2. RNA virus: their genetic information is encoded in RNA, so they use this acid as genetic material or their replication process needs RNA. In this type of virus, replication occurs in the cytoplasm and they can be classified into four groups according to their replication mechanism (mainly due to the polarity of the RNA), in addition to using their own replicas to create copies of their genome.

• Double-Stranded RNA virus (dsRNA): they possess double-stranded RNA. Viruses replicate in the cytoplasm and do not depend on the polymerases of the infected cell, since they possess these enzymes in the virion. They have the particular characteristic of being able to transcribe segments of double-stranded RNA under appropriate conditions within the capsid.

• Positive (+) single-stranded RNA virus ((+)ssRNA): they have single-stranded RNA in the positive sense. Viruses are identical to the viral RNAm so they can be replicated immediately by the infected cell. Replication occurs primarily in the cytoplasm and is not entirely dependent on the cell cycle. Because their RNA has the same polarity as that of mRNA, they can be used directly for protein synthesis using the translation machinery of the infected cell. One of the proteins encoded in this way is RNA replicase.

• Negative (-) single-stranded RNA virus ((-)ssRNA): it has single-stranded RNA in the negative sense and replicates without using intermediate DNA. It is complementary to mRNA and therefore must be converted to positive RNA with the help of an RNA polymerase before translation. They use an RNA polymerase to form positive-sense RNA and must carry RNA polymerase due to its dependence on RNA. The resulting protein is responsible for producing elements for the structure of the new viruses.

3. Reverse virus: they replicate using a reverse transcriptase so they replicate through a chain of genetic material different from the one they are composed of, and it has two types of genome:

• 1. Reverse transcribed single-stranded RNA virus (ssRNA-RT): a single-stranded virus that replicates by reverse transcription (by DNA from RNA).

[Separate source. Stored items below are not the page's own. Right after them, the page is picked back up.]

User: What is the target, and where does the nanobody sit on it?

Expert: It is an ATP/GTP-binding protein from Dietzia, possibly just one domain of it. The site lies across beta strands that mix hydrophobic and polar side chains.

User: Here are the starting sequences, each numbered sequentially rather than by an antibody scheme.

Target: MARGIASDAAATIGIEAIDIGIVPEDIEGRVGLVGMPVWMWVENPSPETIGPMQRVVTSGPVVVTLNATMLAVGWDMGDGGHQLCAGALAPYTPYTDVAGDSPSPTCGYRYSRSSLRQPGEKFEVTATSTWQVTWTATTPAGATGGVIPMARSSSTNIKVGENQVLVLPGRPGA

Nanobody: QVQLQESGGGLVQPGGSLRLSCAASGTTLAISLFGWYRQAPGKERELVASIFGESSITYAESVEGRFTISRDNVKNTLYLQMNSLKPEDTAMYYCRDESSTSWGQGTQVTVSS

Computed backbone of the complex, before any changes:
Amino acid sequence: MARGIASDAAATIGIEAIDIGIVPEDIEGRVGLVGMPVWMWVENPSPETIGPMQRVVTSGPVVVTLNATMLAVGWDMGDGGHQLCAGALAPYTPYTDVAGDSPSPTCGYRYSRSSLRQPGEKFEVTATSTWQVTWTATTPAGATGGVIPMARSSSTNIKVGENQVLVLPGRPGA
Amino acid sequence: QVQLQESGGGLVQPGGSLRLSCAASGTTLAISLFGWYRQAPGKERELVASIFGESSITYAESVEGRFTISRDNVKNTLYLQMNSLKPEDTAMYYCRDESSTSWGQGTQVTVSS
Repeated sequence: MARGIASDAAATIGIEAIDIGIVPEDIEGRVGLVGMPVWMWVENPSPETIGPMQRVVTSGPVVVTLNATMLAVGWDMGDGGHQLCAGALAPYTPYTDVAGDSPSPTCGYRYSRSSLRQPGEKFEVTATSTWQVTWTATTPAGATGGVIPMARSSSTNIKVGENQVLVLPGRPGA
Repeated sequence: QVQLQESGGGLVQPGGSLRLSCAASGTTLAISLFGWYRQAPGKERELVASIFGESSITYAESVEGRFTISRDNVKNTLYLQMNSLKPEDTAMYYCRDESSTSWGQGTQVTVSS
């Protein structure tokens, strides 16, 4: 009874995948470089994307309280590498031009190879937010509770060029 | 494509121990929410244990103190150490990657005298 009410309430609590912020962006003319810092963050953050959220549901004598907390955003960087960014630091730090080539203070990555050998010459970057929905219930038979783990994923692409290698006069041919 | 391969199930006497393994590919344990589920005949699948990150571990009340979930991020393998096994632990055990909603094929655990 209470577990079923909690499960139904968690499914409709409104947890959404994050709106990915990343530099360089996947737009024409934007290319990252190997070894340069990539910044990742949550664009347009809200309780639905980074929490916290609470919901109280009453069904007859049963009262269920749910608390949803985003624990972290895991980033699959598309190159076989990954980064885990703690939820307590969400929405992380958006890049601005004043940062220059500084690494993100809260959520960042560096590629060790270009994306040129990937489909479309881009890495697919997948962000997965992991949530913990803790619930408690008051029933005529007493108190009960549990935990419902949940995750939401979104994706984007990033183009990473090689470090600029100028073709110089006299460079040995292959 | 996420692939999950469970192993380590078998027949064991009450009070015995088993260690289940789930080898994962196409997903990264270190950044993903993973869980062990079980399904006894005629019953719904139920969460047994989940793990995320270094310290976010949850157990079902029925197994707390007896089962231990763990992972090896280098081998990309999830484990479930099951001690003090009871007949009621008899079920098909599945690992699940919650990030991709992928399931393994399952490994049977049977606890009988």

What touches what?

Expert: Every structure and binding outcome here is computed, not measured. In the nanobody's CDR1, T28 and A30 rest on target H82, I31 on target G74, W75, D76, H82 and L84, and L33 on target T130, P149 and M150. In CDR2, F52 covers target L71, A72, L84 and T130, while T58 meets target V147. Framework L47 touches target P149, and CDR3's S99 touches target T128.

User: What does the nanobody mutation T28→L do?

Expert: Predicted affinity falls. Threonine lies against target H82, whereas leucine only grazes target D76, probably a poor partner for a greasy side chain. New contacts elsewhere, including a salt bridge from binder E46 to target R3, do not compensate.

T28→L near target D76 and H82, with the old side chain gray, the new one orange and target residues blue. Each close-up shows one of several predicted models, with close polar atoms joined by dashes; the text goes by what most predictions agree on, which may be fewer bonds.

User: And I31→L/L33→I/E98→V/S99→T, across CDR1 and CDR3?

They make use of an RNA-dependent DNA polymerase to produce DNA, where it is generally integrated into the genetic material of the infected cell.

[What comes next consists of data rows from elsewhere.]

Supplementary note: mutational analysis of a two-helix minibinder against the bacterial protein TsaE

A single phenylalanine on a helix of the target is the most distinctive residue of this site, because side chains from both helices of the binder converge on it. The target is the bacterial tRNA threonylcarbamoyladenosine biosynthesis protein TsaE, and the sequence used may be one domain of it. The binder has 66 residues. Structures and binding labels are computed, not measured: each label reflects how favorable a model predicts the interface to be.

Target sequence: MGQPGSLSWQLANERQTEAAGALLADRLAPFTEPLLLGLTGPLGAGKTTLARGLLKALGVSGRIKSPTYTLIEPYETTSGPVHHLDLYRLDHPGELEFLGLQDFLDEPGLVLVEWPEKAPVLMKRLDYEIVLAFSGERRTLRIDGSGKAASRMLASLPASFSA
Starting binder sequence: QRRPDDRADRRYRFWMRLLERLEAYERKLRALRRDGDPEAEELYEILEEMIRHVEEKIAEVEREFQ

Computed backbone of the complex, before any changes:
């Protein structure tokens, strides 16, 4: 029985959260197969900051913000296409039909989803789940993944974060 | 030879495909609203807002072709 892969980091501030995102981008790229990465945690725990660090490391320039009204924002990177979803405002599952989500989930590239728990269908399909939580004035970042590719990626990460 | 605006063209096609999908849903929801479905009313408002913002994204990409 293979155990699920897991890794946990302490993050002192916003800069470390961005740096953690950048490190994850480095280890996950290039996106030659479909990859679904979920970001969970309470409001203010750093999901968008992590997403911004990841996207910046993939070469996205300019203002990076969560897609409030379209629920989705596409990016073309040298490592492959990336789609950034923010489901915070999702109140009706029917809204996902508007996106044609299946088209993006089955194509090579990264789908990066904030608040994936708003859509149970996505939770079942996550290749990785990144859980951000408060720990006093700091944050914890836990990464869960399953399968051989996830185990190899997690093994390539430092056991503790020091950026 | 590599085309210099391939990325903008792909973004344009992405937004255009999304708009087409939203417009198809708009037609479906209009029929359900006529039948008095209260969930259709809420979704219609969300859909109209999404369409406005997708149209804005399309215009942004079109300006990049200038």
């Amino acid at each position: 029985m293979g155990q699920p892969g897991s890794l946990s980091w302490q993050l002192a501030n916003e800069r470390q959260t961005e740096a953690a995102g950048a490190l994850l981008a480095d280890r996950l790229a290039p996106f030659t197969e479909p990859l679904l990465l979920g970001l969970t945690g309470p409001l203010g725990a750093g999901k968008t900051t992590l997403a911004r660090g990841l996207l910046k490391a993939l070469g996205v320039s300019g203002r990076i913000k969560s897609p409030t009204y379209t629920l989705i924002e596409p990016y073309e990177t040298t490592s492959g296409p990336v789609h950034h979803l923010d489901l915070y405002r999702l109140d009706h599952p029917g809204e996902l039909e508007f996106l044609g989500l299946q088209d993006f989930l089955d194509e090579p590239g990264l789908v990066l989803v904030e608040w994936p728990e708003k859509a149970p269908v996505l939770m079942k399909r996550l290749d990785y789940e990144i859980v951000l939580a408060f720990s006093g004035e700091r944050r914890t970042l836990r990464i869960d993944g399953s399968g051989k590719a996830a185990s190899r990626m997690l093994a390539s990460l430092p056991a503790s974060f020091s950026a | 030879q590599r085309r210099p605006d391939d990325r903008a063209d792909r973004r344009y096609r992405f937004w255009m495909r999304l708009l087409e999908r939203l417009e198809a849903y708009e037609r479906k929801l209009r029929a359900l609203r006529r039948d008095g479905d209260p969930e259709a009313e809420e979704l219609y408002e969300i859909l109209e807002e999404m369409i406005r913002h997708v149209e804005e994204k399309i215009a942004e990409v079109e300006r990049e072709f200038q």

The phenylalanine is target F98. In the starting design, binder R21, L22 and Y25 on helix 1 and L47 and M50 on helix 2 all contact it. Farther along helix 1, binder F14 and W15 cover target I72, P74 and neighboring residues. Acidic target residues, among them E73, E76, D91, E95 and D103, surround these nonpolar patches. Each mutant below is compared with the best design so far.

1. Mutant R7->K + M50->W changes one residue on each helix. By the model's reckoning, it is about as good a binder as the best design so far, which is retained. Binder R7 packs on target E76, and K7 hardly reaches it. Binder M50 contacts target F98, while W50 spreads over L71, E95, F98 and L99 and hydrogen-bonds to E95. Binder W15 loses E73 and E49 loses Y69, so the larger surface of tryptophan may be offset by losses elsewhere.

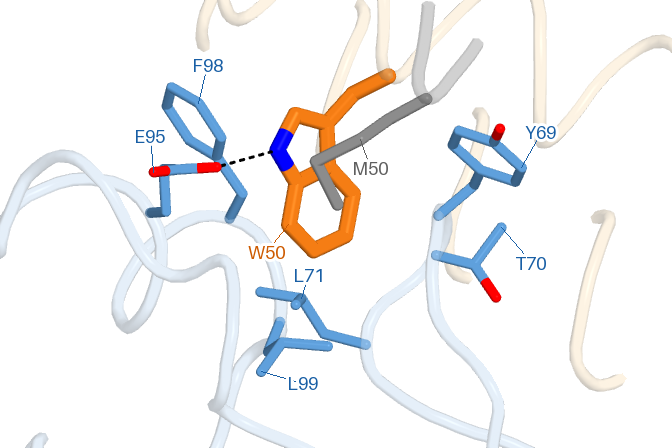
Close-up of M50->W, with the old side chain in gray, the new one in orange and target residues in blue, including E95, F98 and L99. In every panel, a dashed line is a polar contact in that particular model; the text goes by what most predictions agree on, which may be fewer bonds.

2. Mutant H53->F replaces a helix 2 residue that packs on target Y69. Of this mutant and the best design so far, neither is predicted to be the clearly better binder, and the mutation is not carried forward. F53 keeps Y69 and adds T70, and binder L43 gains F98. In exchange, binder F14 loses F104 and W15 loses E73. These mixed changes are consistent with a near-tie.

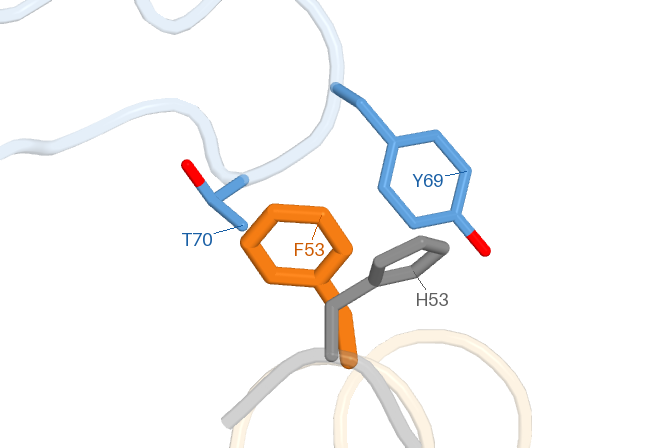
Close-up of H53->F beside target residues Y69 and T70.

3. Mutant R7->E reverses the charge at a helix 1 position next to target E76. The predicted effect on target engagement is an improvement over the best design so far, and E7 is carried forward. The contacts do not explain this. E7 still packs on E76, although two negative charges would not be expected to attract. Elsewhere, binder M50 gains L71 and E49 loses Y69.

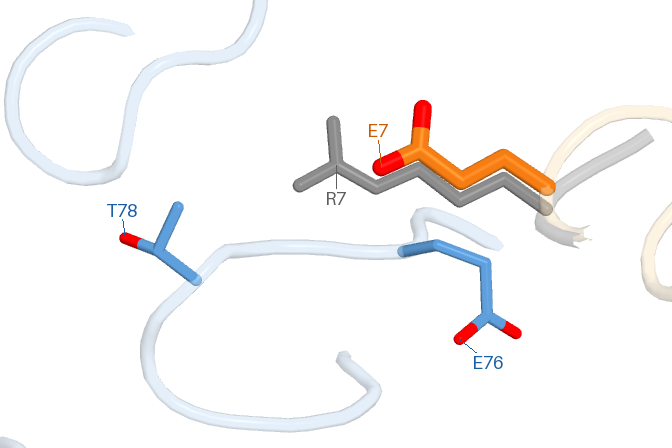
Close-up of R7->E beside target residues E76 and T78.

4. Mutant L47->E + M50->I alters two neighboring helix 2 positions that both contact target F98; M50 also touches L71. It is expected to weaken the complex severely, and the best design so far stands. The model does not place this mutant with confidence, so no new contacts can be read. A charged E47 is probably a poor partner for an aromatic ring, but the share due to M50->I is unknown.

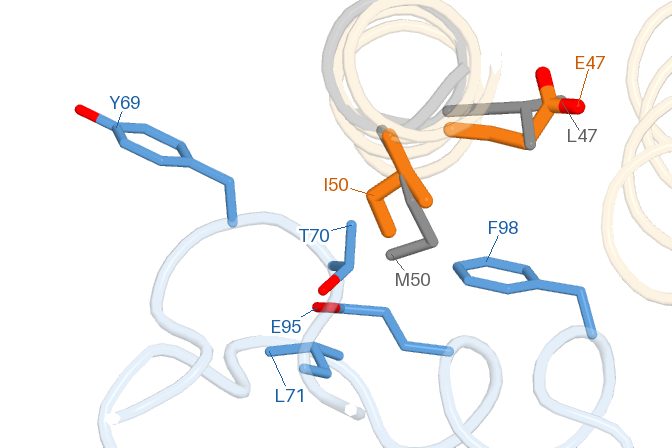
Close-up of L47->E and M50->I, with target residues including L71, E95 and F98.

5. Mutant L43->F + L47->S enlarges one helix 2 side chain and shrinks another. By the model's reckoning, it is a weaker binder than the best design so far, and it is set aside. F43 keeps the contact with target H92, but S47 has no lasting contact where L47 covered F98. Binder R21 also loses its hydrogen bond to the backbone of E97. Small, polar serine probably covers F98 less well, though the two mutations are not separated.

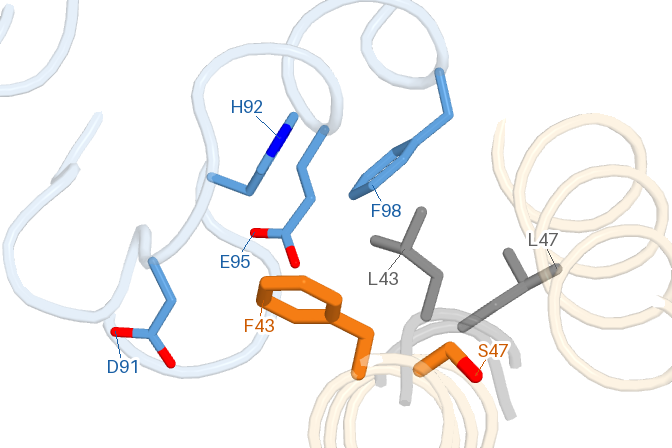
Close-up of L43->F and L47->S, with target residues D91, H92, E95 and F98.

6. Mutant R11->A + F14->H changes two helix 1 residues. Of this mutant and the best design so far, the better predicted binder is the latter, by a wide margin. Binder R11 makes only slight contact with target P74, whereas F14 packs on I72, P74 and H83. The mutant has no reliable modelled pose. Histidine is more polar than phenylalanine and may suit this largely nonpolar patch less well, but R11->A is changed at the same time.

  2. Reverse transcribed double-stranded DNA virus (dsDNA-RT): double-stranded DNA viruses that use a DNA intermediate to replicate (if they have an RNA genome), or an RNA intermediate (if they have a DNA genome)

Different types of viruses can infect only a limited range of hosts and many are species-specific.

The mutations suffered by viruses are due to antigenic drift (the bases of the genetic material mutate to other bases). The vast majority occur silently (they do not change the encoded protein), some others cause evolutionary advantages (such as resistance to drugs or certain vaccines). This only happens when there is a significant variation in the virus genome (recombination, the process by which a strand of DNA is broken and then joined at the end of another DNA molecule; or rearrangement, genetic mixing and matching for the production of offspring with unique characteristics). Recombination is common to both RNA and DNA viruses.

• RNA viruses are often made up of quasispecies (variation of viruses due to genetic mutations), which is essential for natural selection.